(WHAT IS REQUIRED):
Look through the entries below, please, and copy every line with the word "strands".

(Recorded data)
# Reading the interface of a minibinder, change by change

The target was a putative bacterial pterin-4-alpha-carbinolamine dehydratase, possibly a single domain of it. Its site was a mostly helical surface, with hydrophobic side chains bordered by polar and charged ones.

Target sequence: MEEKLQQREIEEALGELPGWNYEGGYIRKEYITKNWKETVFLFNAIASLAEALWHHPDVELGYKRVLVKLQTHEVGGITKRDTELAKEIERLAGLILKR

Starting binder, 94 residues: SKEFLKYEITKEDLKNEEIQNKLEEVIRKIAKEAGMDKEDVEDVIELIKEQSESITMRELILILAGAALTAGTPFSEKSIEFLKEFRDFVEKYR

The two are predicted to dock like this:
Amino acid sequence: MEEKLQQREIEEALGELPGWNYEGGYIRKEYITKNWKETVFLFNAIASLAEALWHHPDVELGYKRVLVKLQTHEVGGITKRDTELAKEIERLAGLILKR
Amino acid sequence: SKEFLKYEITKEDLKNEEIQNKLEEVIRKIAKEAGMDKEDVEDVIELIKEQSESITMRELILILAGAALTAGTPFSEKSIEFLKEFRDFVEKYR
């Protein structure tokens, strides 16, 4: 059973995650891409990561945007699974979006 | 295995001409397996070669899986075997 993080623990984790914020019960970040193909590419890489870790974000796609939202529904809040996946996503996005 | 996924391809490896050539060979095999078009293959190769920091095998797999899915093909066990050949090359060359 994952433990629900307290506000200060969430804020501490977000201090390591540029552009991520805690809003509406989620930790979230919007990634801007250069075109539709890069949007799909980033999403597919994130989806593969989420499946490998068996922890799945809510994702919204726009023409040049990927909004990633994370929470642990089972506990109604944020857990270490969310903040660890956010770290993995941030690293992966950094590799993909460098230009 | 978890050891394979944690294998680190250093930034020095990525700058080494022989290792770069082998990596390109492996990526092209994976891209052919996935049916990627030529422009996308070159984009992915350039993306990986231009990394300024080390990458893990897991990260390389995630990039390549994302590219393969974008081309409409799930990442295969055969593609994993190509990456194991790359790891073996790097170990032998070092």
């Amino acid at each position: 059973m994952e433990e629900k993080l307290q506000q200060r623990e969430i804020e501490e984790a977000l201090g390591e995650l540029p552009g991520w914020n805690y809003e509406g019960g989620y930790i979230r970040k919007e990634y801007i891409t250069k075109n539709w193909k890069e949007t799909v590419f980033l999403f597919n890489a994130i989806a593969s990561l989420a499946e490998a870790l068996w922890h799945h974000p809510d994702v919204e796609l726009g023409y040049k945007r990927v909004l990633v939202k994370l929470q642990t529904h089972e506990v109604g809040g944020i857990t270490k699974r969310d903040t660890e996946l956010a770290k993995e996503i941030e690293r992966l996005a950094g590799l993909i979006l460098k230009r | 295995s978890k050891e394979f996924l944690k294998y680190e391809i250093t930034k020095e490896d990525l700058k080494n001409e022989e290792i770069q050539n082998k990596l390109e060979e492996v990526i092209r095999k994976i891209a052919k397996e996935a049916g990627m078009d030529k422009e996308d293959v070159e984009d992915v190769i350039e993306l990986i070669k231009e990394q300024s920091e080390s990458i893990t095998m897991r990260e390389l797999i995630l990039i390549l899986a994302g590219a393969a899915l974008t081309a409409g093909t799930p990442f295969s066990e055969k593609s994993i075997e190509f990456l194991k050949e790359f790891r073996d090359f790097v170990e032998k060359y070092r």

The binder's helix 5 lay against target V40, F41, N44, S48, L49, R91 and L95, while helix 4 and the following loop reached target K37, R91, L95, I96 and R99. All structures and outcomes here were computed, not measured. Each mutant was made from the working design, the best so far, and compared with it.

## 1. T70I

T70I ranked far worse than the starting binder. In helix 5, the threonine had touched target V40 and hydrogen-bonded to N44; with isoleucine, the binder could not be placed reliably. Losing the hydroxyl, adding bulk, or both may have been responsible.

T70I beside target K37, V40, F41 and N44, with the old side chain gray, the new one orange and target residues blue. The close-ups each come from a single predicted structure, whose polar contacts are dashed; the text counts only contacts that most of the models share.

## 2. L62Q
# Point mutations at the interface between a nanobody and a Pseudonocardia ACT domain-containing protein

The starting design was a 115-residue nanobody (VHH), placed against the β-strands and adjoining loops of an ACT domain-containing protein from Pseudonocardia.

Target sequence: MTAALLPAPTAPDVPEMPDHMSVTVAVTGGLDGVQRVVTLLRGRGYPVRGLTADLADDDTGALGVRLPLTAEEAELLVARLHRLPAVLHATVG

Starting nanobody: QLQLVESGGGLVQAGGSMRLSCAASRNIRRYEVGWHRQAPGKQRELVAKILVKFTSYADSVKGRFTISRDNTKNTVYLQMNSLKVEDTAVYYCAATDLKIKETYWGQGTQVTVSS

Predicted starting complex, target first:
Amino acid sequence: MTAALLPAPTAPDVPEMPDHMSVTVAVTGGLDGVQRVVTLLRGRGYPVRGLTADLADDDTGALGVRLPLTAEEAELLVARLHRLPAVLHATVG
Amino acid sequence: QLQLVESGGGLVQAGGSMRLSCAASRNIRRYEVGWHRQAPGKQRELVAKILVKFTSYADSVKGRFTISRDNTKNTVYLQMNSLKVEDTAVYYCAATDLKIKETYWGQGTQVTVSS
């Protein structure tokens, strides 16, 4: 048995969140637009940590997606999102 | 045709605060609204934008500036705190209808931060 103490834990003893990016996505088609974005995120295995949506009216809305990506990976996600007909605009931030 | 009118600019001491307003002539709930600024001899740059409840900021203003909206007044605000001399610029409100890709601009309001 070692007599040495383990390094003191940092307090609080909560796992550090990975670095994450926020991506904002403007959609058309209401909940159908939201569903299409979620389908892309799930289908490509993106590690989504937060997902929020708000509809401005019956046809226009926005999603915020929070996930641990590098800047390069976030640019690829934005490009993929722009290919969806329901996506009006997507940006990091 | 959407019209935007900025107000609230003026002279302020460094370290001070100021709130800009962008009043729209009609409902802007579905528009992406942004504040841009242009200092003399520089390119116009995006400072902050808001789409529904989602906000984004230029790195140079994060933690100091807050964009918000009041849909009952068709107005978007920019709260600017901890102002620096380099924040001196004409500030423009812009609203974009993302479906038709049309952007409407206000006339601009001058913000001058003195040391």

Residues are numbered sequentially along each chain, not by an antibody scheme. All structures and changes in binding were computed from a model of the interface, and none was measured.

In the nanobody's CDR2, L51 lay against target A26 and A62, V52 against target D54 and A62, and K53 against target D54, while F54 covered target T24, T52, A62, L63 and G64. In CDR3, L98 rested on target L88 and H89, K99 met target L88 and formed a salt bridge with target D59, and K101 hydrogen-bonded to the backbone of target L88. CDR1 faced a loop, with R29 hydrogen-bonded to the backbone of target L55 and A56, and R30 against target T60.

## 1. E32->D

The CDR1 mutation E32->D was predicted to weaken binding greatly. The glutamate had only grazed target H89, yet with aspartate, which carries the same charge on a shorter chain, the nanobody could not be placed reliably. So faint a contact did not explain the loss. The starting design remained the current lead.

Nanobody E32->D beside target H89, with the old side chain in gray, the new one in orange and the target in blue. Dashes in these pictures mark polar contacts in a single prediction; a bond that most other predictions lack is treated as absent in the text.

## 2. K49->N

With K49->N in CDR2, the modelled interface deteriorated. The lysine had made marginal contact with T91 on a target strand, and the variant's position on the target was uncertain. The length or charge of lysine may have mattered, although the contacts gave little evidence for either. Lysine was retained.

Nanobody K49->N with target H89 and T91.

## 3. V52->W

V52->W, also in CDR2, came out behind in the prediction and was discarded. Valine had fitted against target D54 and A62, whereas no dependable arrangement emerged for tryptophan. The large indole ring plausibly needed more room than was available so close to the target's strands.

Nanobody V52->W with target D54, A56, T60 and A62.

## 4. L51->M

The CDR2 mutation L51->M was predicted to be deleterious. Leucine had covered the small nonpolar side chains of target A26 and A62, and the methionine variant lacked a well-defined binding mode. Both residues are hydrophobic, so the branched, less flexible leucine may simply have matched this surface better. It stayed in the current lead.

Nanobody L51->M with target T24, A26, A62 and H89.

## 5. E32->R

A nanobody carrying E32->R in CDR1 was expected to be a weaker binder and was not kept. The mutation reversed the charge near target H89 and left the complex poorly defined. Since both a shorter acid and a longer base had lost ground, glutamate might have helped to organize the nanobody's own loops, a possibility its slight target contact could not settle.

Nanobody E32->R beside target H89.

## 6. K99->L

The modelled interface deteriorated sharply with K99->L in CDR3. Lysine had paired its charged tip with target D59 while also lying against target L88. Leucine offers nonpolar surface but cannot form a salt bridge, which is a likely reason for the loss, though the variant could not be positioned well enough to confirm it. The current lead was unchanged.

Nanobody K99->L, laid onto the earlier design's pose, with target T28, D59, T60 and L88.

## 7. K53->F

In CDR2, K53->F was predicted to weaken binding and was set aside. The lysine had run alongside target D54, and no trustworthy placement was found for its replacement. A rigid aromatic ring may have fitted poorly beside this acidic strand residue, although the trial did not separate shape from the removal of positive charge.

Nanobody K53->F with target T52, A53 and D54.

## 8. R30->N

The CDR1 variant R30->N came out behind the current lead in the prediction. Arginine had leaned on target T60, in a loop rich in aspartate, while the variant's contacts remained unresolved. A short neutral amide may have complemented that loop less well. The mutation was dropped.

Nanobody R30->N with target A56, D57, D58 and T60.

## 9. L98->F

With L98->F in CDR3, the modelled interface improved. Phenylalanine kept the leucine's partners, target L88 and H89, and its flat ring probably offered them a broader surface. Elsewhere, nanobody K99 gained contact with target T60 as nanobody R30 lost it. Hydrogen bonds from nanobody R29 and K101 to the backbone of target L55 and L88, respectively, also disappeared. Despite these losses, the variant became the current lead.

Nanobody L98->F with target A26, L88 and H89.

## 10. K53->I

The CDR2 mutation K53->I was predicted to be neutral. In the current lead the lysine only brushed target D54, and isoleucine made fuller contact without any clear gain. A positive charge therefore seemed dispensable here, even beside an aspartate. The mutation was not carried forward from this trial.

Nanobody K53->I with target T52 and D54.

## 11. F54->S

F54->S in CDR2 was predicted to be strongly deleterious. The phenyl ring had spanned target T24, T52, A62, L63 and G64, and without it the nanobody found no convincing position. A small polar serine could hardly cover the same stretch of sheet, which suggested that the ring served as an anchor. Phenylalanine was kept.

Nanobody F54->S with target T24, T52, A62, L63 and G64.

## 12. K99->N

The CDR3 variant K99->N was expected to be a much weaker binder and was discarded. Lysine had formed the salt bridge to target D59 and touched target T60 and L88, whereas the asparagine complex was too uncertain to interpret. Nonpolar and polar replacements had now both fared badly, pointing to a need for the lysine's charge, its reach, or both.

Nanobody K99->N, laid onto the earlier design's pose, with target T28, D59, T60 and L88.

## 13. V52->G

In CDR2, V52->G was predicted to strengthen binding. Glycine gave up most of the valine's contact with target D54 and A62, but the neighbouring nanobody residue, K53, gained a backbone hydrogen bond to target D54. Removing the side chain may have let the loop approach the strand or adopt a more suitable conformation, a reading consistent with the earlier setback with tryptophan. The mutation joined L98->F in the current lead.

(REPLY TO THE EXERCISE):
The starting design was a 115-residue nanobody (VHH), placed against the β-strands and adjoining loops of an ACT domain-containing protein from Pseudonocardia.
V52->W, also in CDR2, came out behind in the prediction and was discarded. Valine had fitted against target D54 and A62, whereas no dependable arrangement emerged for tryptophan. The large indole ring plausibly needed more room than was available so close to the target's strands.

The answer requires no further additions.